Prolonged periods of uncharacteristically high outdoor temperatures (often referred to as “heat waves”) are correlated with increases in localized mortality rates. Hospitals have a responsibility to protect patient populations from harmful weather conditions, especially chronically ill patients that are vulnerable during prolonged exposure to high temperatures. Air conditioning systems and designated “cool zones” are some of the previously proposed solutions to heat wave complications within healthcare environments; however, widespread use of air conditioning is unlikely to help with any carbon emission reduction goals. It is therefore important to be able to predict future internal temperatures of different spaces within healthcare environments so that optimal treatment can be effectively provided. This can be accomplished with distributed lag models (DLMs).
To use Distributed lag models (DLMs) to predict the future internal temperatures of different spaces within different hospital spaces.
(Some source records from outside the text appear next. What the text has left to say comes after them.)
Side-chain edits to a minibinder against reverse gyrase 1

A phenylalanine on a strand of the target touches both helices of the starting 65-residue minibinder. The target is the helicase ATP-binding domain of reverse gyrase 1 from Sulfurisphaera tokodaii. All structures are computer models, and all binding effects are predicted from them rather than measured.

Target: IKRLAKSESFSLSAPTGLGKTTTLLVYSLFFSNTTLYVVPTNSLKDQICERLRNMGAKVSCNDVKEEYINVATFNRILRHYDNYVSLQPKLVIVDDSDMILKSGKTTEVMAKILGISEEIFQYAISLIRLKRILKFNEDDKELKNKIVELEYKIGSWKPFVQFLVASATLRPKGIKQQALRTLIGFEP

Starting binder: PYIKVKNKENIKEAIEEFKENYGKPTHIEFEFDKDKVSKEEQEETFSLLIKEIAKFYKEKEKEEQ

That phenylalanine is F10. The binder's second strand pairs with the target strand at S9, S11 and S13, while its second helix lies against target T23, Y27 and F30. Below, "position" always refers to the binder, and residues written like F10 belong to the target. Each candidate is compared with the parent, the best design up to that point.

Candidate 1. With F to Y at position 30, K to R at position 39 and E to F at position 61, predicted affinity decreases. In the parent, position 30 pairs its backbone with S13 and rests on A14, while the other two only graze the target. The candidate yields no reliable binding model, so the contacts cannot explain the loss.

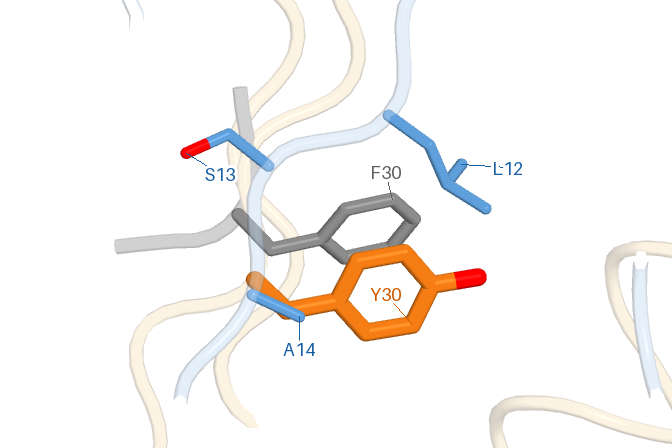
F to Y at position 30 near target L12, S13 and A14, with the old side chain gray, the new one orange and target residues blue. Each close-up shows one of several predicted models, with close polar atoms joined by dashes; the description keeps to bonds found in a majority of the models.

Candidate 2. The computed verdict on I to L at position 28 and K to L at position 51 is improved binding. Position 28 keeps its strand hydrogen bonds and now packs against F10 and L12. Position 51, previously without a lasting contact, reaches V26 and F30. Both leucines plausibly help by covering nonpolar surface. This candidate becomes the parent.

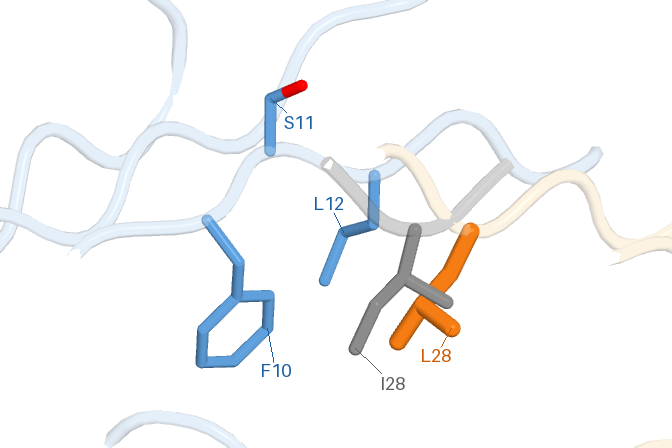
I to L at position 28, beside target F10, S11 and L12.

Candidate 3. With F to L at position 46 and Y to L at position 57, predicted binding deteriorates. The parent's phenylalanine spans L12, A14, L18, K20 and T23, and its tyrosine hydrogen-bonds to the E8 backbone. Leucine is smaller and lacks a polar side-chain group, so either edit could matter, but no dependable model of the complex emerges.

Internal temperatures and hourly weather data were recorded from 11 spaces within two different UK National Health Service (NHS) hospitals. DLMs were created using data gathered during the summer of 2011 and were subsequently validated against data from the summer of 2012. These DLMs were then used to predict the performance of wards in different building types (Nightingale Wards, Modular Wards, ‘Matchbox on a Muffin’ type Wards, and Masonry Wards) during extremely hot conditions modeled after a 2006 European heat wave.
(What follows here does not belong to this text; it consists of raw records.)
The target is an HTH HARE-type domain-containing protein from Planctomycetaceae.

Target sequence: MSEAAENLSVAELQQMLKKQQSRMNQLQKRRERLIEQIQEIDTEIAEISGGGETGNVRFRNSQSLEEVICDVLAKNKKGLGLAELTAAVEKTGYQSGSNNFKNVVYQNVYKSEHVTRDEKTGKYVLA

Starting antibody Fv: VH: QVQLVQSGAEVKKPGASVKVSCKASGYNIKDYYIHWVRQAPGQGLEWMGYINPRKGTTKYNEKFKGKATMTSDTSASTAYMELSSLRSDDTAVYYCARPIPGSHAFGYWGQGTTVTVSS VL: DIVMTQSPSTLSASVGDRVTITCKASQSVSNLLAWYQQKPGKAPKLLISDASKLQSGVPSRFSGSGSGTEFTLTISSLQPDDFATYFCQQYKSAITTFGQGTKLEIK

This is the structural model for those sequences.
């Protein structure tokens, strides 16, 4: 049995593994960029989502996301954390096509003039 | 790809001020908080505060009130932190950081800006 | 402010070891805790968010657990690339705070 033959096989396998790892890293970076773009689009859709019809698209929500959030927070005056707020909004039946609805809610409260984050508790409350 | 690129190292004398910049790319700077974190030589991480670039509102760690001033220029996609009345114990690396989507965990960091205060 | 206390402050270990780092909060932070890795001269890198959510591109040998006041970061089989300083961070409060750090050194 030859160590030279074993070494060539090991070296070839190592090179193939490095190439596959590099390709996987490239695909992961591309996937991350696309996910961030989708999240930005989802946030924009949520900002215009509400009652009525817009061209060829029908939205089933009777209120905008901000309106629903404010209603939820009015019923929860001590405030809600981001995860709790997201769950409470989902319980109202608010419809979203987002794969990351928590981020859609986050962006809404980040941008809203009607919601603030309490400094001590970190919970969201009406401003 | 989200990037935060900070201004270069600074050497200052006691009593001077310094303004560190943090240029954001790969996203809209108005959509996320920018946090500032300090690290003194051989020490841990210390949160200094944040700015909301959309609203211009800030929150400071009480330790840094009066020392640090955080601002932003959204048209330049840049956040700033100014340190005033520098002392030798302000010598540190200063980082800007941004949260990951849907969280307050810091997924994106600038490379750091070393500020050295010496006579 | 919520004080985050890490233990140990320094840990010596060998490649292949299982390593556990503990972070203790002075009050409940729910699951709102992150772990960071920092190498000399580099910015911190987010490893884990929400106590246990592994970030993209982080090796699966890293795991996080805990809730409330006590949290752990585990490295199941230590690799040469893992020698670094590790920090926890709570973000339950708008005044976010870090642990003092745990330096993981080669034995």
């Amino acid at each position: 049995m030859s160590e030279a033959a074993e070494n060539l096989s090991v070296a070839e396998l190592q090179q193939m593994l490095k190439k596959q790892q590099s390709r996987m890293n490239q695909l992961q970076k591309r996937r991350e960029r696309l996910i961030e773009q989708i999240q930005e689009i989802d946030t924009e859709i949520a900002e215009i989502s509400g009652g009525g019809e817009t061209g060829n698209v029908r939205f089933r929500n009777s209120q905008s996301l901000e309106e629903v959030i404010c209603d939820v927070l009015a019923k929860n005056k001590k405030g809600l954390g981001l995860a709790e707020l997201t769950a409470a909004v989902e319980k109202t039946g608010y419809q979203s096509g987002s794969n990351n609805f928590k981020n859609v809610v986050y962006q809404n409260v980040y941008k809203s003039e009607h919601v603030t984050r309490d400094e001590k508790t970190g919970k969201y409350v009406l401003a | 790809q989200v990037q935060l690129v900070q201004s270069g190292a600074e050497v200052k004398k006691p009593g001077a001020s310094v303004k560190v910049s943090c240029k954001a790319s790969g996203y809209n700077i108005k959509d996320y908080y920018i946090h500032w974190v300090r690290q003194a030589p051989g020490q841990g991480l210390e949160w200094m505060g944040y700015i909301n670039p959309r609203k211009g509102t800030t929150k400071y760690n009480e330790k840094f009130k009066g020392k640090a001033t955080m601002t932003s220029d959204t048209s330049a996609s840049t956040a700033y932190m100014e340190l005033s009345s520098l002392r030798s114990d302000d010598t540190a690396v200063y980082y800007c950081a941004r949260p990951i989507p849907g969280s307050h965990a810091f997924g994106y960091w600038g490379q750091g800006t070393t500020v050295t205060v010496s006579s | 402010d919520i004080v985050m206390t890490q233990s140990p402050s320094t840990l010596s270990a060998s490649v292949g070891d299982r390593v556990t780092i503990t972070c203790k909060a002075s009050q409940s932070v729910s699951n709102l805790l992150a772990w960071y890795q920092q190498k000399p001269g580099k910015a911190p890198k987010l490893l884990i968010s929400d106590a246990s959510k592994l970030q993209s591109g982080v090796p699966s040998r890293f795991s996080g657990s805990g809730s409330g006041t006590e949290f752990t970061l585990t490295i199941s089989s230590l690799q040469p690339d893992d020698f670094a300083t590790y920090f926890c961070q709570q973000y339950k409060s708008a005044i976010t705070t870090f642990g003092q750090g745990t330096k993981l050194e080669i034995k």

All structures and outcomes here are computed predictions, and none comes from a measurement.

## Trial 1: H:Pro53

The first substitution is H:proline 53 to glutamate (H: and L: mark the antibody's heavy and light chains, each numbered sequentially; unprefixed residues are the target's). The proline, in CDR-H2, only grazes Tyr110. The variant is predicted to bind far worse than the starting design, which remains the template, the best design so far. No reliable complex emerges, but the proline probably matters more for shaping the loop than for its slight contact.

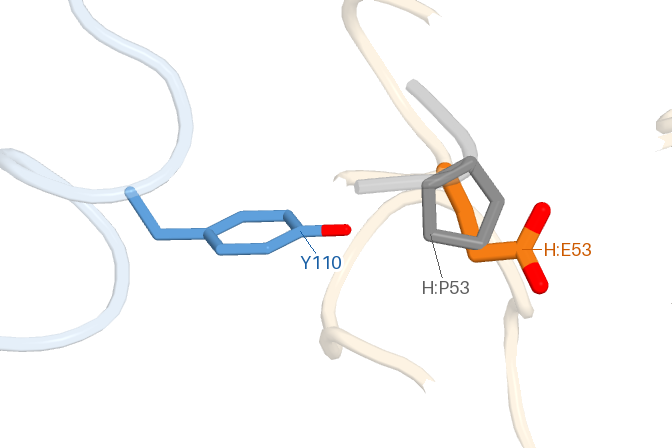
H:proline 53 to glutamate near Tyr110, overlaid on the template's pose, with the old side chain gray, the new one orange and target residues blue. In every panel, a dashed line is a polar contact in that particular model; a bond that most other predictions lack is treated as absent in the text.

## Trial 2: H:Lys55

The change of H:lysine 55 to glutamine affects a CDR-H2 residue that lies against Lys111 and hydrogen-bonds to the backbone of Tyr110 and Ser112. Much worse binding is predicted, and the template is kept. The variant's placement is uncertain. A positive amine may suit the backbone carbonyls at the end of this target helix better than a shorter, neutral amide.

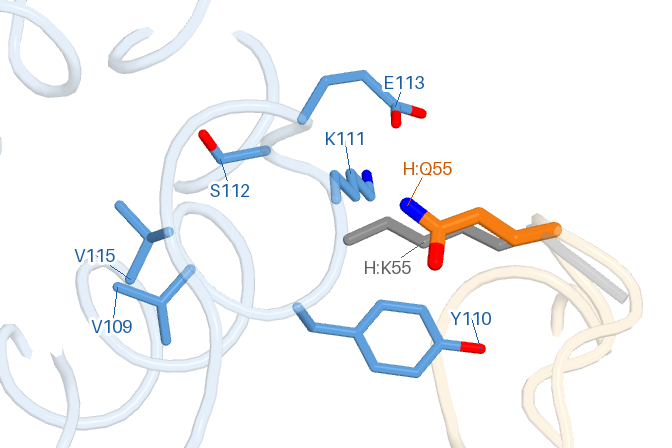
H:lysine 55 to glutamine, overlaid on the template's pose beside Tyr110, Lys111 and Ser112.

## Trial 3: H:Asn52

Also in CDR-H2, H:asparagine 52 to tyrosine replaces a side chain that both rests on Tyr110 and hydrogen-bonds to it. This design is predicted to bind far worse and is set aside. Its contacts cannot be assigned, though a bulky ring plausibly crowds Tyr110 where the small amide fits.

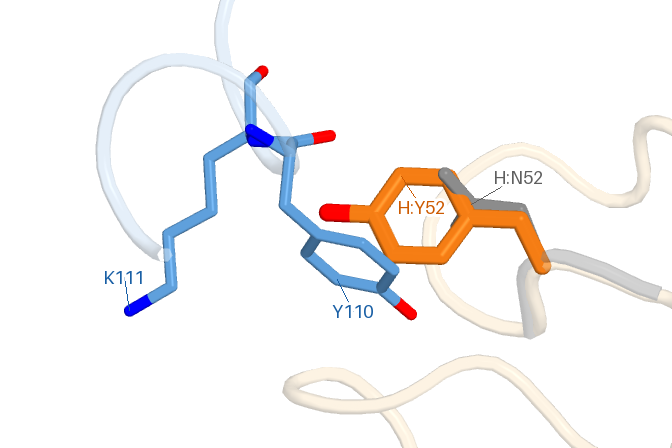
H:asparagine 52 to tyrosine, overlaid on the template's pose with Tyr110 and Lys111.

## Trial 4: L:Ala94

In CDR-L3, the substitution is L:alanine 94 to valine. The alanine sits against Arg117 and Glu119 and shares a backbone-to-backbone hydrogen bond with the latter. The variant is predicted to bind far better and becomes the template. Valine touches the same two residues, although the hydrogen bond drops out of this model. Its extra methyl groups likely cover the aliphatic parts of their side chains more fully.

Both the Nightingale Wards and Masonry Wards proved resilient in hot weather performance, while modular buildings were projected to overheat to dangerous extents. Overall building orientation, internal and external materials, and patterns of occupancy largely influenced these results. DLMs proved to be an effective way to predict internal temperatures and the ability of certain spaces to remain cool during heat waves.
The authors note that DLMs are only capable of making predictions based off past internal temperatures and changes to exogenous drivers. This study focused on building designs that may be unique to a certain region and uncommon in other parts of the world. Data used to help formulate the DLMs were sourced from a span of one year.